▽
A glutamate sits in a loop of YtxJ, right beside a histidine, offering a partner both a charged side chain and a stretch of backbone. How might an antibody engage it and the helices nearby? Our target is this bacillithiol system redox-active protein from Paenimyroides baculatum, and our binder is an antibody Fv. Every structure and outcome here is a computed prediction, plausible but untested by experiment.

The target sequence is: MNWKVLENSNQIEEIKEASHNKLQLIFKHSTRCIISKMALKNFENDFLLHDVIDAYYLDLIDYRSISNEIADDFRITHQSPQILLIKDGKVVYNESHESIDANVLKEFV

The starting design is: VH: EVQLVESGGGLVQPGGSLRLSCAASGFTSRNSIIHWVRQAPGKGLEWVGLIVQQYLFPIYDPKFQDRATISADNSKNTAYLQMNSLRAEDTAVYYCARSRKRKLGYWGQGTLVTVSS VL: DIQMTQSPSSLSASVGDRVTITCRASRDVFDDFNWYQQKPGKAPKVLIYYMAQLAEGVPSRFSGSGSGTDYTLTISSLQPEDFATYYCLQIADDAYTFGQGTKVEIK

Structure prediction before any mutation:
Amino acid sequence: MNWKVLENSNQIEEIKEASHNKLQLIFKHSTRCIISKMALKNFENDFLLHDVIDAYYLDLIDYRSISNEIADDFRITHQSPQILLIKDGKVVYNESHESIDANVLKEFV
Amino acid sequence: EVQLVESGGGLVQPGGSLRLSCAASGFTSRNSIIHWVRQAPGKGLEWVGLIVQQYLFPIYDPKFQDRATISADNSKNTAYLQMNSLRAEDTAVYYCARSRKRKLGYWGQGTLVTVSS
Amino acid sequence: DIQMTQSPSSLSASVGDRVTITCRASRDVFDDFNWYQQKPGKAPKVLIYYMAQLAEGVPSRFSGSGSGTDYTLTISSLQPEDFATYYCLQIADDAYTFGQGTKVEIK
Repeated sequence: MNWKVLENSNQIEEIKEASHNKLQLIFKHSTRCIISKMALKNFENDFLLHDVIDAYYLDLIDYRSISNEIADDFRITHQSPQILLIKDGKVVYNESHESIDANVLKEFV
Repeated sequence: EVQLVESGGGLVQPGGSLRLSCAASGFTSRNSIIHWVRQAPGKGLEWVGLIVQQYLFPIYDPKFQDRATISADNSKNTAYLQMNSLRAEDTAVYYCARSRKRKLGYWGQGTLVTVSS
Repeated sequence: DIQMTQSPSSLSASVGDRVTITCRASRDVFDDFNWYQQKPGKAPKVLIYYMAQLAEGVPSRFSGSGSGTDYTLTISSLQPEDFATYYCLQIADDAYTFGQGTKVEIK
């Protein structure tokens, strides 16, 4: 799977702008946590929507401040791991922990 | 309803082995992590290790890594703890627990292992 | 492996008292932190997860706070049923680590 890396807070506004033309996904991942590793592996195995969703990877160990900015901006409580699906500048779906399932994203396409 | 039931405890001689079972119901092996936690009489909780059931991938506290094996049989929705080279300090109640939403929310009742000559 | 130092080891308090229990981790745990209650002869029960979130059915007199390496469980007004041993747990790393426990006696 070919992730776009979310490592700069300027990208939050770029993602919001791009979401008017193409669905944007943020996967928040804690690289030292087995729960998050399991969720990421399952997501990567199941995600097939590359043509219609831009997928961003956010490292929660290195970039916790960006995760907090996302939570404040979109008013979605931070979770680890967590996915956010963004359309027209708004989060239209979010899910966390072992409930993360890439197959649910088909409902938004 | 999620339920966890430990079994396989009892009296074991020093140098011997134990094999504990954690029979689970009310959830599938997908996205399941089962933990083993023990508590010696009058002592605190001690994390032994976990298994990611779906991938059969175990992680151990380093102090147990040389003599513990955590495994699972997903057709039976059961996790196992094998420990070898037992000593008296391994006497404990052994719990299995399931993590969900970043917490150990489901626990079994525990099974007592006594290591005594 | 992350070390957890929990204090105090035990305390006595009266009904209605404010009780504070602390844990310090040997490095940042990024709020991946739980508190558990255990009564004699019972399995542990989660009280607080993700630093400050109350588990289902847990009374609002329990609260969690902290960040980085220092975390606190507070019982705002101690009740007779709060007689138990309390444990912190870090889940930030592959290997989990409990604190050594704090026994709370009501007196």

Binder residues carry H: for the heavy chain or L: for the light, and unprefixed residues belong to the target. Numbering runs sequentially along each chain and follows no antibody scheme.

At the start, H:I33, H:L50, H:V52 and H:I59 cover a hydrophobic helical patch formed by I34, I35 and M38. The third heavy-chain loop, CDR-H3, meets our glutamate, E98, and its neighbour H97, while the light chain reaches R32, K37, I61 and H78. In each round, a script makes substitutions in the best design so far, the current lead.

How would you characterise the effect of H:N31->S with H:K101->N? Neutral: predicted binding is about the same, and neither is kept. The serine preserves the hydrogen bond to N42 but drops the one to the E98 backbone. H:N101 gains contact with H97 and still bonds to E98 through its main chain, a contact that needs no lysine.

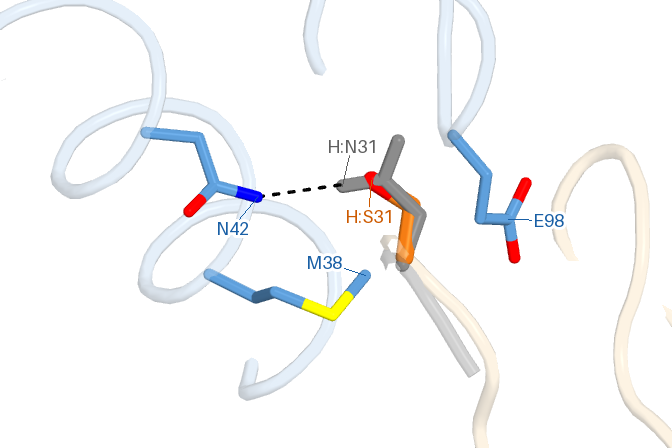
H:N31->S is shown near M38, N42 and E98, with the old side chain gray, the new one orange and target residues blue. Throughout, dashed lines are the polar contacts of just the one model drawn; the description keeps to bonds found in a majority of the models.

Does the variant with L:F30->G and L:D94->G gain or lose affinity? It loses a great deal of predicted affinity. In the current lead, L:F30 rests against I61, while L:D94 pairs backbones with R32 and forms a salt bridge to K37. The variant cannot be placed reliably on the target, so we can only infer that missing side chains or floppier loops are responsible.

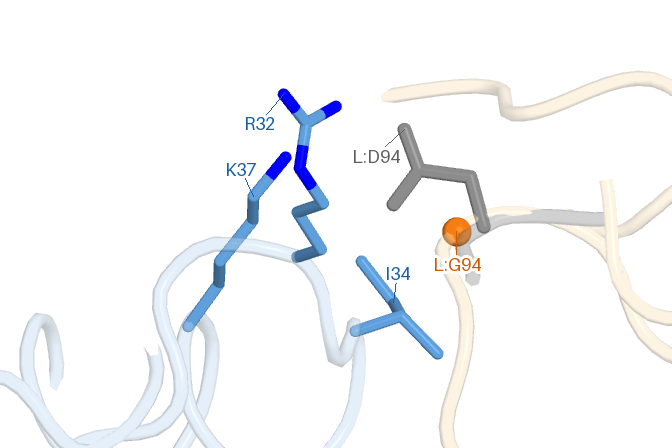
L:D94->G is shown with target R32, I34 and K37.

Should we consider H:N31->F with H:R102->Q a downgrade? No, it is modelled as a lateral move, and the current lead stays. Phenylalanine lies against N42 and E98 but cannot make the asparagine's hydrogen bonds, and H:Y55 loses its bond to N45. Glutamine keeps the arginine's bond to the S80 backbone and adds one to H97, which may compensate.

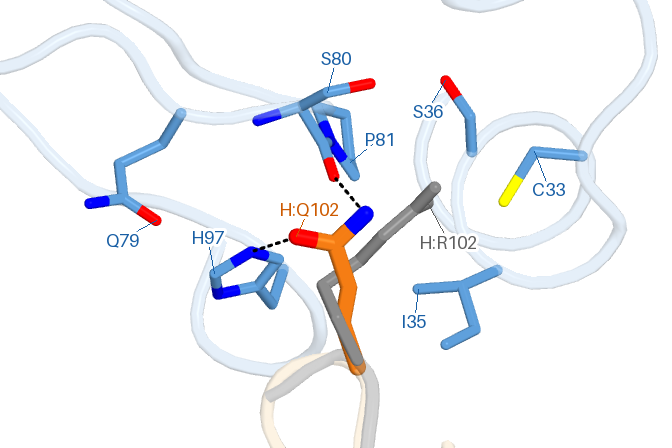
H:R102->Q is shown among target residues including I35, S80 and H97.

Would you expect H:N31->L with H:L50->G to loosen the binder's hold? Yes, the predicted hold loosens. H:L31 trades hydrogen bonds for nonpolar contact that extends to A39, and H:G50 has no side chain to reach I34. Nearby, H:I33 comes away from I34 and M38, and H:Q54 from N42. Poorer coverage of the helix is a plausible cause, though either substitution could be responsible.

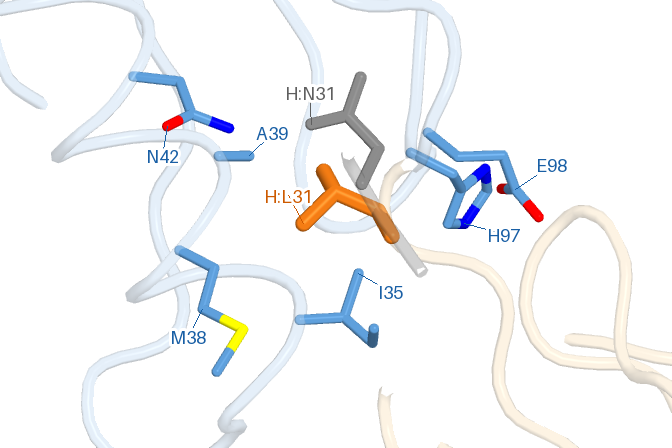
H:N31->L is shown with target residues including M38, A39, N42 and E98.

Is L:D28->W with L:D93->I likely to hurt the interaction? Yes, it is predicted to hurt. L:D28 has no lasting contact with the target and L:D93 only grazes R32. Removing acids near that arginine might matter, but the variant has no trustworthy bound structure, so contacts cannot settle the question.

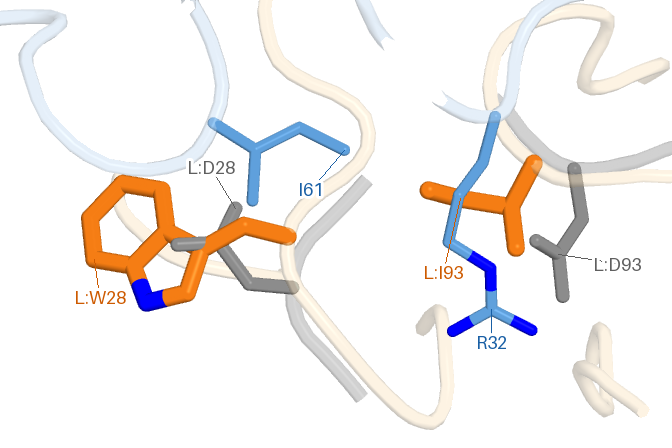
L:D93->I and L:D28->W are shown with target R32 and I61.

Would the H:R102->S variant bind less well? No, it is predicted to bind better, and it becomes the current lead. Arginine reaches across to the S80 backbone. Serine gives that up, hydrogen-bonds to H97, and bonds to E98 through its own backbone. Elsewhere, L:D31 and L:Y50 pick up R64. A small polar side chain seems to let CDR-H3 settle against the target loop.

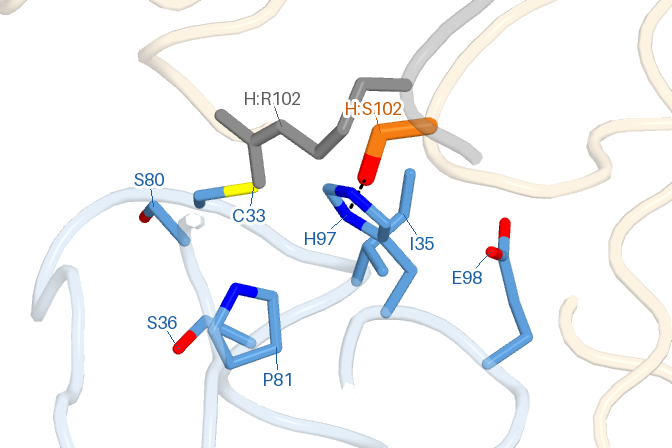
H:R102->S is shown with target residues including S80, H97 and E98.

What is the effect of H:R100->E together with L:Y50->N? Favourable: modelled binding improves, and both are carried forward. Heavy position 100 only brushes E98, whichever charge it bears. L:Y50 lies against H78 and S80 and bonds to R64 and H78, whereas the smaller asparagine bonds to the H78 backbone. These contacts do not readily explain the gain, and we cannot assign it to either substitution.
△
— REQUIRED WORK —
Set down, exactly as written above, each line from the one with "L:D94->G is shown" through the one with "H:R102->Q is shown", and skip the pictures.

— EXERCISE SOLUTION —
L:D94->G is shown with target R32, I34 and K37.

Should we consider H:N31->F with H:R102->Q a downgrade? No, it is modelled as a lateral move, and the current lead stays. Phenylalanine lies against N42 and E98 but cannot make the asparagine's hydrogen bonds, and H:Y55 loses its bond to N45. Glutamine keeps the arginine's bond to the S80 backbone and adds one to H97, which may compensate.

H:R102->Q is shown among target residues including I35, S80 and H97.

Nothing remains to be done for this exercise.